Nota Bene that Snyder’s Country Inn is, in the year 2000, the largest, poshest, and most elegant restaurant of this part of Portage County, with four dining rooms on two floors, a staff of maybe fifty, and parking for a hundred. I pass it often.
“Ray Snyder didn’t die,” Bud says. “He vanished. Remember? In fact, some people said he was last seen around my property here. At first Janice said that Ray last mentioned that he was coming to meet up with Terranova and some other people. She changed her story later and said she was mistaken.”
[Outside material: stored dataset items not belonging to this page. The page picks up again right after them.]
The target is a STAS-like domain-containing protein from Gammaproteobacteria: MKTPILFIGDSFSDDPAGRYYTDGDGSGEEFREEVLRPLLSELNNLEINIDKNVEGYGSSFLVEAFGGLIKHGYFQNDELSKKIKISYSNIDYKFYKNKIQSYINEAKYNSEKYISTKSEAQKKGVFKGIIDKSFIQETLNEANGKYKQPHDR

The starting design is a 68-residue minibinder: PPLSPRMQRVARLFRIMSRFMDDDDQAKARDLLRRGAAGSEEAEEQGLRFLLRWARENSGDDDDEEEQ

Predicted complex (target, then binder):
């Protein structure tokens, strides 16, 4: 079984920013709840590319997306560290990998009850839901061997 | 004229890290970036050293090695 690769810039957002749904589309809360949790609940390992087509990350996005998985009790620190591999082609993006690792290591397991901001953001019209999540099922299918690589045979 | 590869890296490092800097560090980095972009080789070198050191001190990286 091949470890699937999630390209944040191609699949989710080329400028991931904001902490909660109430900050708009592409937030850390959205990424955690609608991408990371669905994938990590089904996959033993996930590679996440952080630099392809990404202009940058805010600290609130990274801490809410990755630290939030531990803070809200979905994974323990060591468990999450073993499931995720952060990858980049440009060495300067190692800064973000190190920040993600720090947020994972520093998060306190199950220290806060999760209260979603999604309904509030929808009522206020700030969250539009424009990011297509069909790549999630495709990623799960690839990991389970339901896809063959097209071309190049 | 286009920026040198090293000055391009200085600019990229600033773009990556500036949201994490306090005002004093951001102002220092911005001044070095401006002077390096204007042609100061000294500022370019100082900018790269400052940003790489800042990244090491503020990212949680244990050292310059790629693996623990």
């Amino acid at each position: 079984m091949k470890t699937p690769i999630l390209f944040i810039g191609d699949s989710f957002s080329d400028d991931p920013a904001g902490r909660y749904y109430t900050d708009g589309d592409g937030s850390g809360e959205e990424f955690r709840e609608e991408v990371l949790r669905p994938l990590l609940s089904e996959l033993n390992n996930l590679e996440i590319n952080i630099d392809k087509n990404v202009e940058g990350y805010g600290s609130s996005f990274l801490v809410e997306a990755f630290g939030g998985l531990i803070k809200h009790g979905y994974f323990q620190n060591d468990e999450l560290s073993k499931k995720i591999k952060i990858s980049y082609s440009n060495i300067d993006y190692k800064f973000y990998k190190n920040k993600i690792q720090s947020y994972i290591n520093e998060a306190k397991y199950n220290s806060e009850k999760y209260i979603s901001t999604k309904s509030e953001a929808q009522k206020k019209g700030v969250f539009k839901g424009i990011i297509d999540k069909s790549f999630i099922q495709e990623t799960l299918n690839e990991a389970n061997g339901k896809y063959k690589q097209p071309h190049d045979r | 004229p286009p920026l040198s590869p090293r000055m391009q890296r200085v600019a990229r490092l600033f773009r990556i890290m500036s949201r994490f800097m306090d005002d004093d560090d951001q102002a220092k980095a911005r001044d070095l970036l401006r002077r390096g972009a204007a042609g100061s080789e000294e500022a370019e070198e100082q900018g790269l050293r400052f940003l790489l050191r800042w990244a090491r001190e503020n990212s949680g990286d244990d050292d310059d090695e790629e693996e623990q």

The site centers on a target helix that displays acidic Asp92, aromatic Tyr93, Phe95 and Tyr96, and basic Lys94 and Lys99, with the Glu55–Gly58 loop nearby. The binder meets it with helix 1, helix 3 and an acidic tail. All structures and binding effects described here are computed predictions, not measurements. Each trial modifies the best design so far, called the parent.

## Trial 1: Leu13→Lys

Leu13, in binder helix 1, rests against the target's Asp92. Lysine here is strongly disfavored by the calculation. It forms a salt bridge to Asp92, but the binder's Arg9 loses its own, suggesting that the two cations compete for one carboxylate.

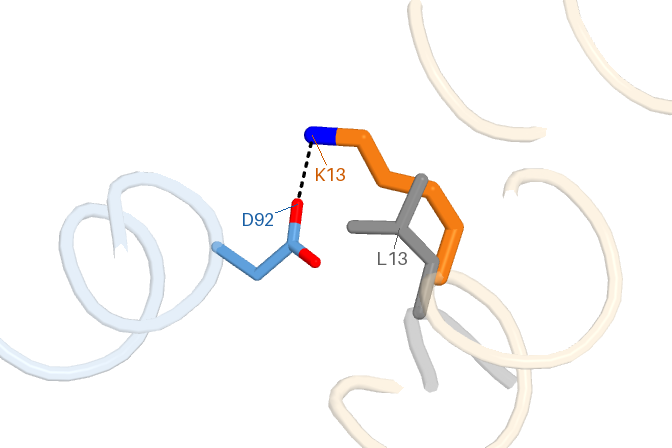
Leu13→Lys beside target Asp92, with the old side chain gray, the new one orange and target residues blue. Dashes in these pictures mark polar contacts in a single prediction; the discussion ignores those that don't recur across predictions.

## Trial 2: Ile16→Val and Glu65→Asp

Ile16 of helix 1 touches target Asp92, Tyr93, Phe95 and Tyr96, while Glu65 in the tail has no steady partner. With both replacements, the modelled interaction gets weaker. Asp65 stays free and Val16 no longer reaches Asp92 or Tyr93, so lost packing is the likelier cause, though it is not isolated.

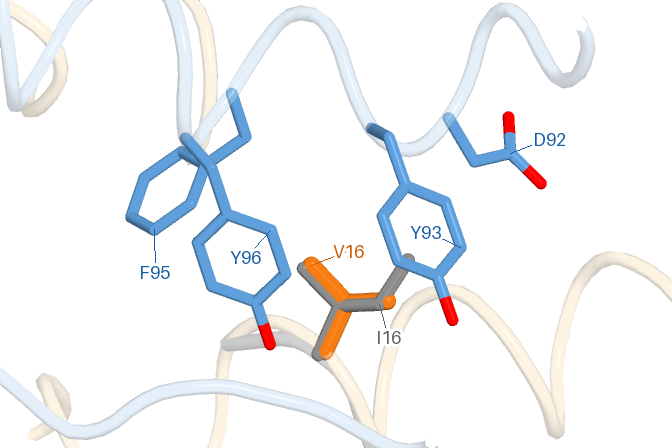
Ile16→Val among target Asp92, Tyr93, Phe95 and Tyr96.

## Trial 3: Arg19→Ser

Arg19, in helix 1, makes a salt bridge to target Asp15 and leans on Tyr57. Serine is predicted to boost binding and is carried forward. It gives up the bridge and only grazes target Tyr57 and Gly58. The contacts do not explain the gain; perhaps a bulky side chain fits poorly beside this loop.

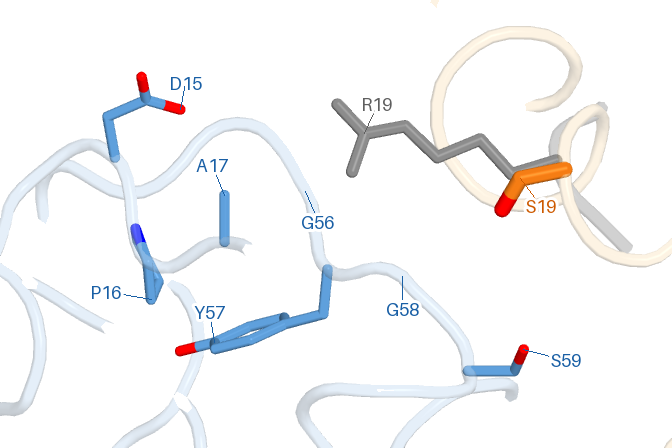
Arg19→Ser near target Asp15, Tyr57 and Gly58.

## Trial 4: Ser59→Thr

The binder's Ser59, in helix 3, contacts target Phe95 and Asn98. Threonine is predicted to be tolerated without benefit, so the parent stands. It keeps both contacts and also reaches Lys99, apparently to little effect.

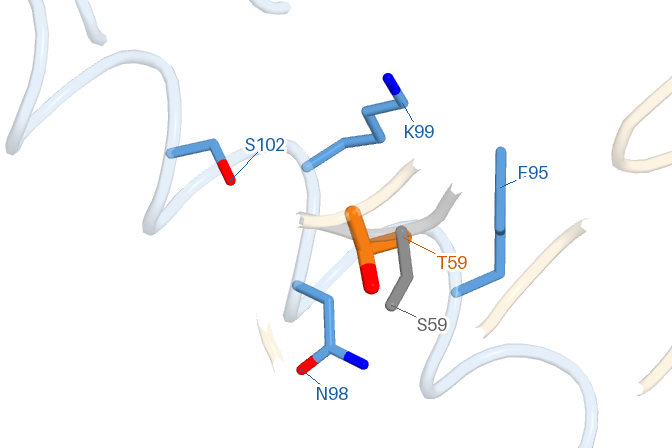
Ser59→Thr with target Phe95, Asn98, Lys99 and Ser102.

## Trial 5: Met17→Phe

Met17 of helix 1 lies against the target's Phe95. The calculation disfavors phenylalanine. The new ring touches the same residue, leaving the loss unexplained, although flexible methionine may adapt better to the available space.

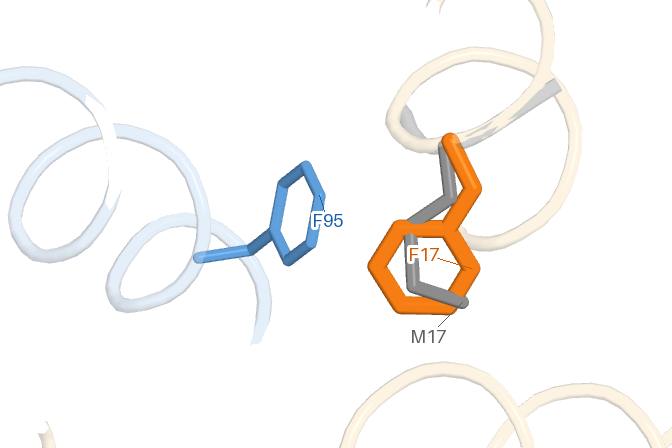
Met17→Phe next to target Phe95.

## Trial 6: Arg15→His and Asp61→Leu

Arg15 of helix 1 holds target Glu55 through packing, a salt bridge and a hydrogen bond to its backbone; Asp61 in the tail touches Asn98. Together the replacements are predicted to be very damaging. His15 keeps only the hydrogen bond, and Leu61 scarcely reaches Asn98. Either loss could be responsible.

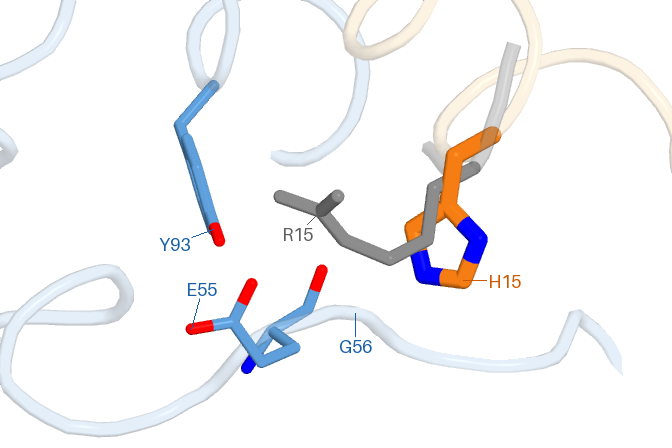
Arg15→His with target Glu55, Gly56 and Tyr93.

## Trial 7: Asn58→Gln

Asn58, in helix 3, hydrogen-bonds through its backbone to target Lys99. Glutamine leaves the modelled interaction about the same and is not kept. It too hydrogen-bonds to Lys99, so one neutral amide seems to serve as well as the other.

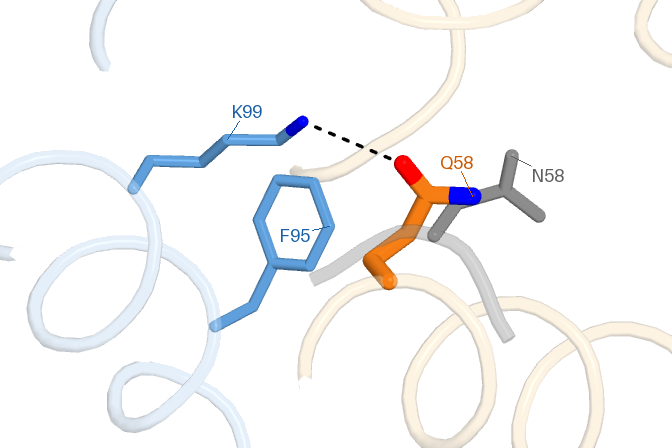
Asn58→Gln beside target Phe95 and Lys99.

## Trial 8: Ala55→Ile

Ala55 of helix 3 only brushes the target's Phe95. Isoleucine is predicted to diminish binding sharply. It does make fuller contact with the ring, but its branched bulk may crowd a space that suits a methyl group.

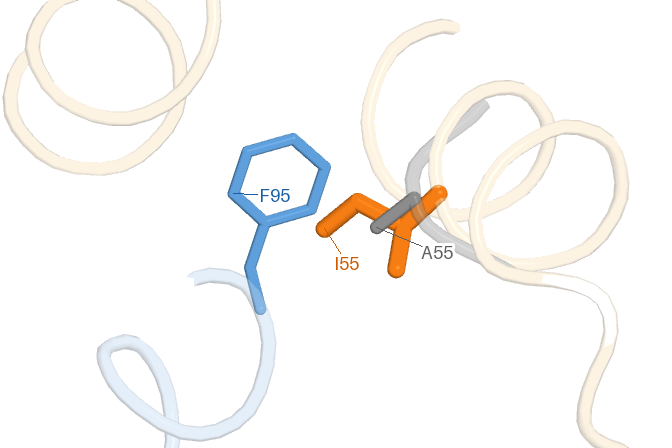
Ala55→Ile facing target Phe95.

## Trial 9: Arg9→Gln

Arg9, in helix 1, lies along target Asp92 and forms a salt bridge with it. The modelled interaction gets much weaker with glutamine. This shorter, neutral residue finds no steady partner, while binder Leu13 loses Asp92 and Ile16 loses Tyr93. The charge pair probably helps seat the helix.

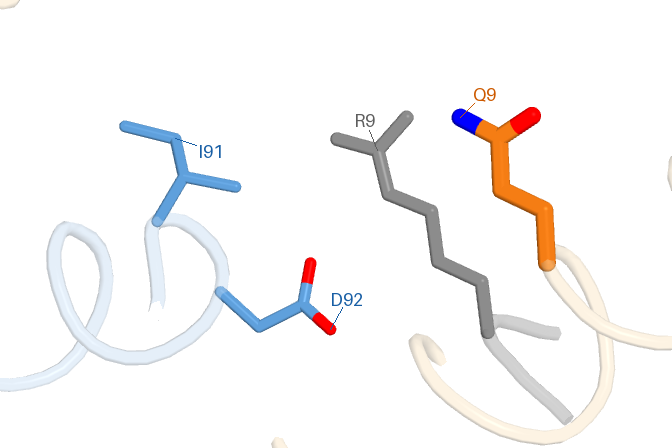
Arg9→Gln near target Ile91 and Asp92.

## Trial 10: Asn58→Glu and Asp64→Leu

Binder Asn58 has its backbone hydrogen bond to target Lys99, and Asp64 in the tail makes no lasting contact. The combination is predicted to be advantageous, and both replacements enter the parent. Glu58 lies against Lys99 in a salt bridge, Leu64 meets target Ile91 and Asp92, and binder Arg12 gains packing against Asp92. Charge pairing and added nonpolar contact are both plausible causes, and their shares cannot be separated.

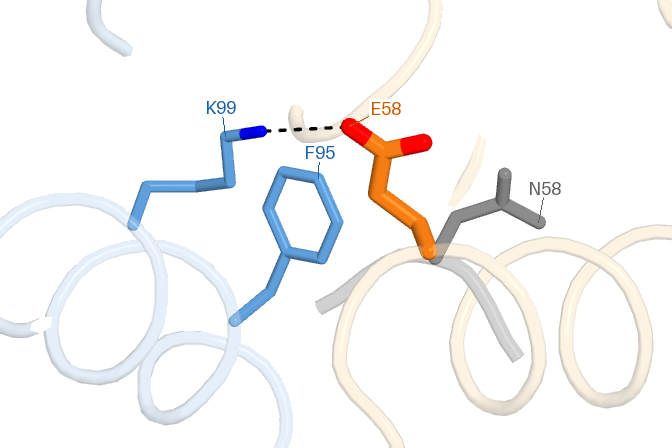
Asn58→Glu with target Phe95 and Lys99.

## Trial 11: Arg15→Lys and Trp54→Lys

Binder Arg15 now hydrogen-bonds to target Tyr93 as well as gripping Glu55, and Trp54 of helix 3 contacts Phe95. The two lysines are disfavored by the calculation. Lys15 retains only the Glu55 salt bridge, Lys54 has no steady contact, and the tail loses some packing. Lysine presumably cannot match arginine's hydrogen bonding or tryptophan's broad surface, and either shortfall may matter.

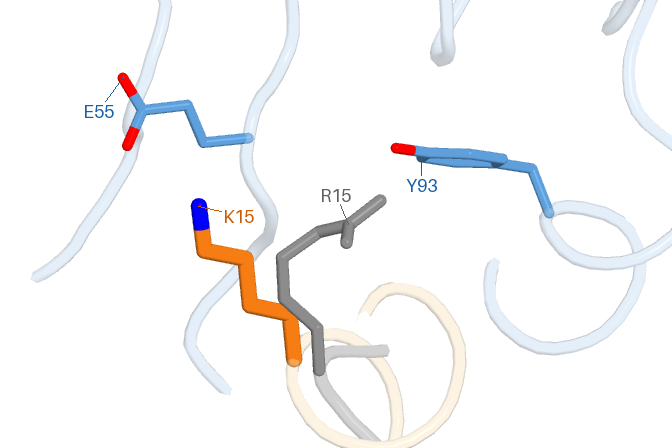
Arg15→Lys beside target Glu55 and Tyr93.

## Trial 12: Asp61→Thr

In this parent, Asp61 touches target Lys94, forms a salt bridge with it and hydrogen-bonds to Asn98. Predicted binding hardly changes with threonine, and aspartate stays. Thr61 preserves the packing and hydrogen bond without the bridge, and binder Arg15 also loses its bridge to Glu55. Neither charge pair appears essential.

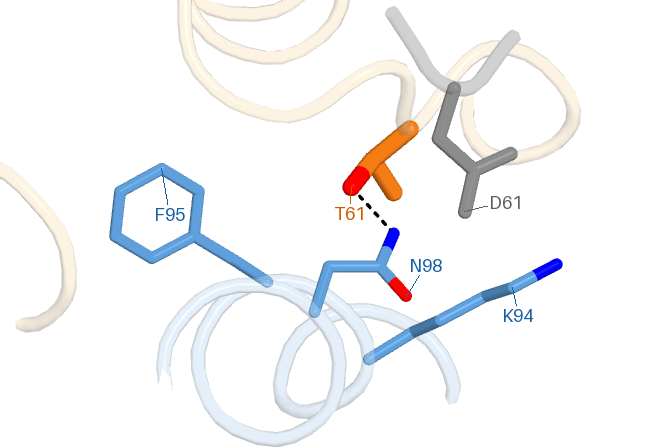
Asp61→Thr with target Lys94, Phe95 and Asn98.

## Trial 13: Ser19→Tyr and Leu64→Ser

That’s all they remembered. But for me it was plenty. So another trip to Junction City is needed. Don’t want to impose too much on Kleinherz.
July 28, 2000
Well, if Mohammed won’t go to the mountain, Bev Freneau will come to the gate-house. At least she did yesterday night. Guess she missed her usual ashes hauling session. She appeared outside, buzzing me through the gate, and when I let her in, she didn’t want to talk, not even to hear an explanation why I’ve not been seeing her (Celia asked me not to; ergo I won’t). But once she was inside, what could I say? What could I do? You guessed it, and I feel terrible, going back on my word to Celia. Except I really needed it, and I fantasized she was Celia the entire time! So it’s not complete betrayal.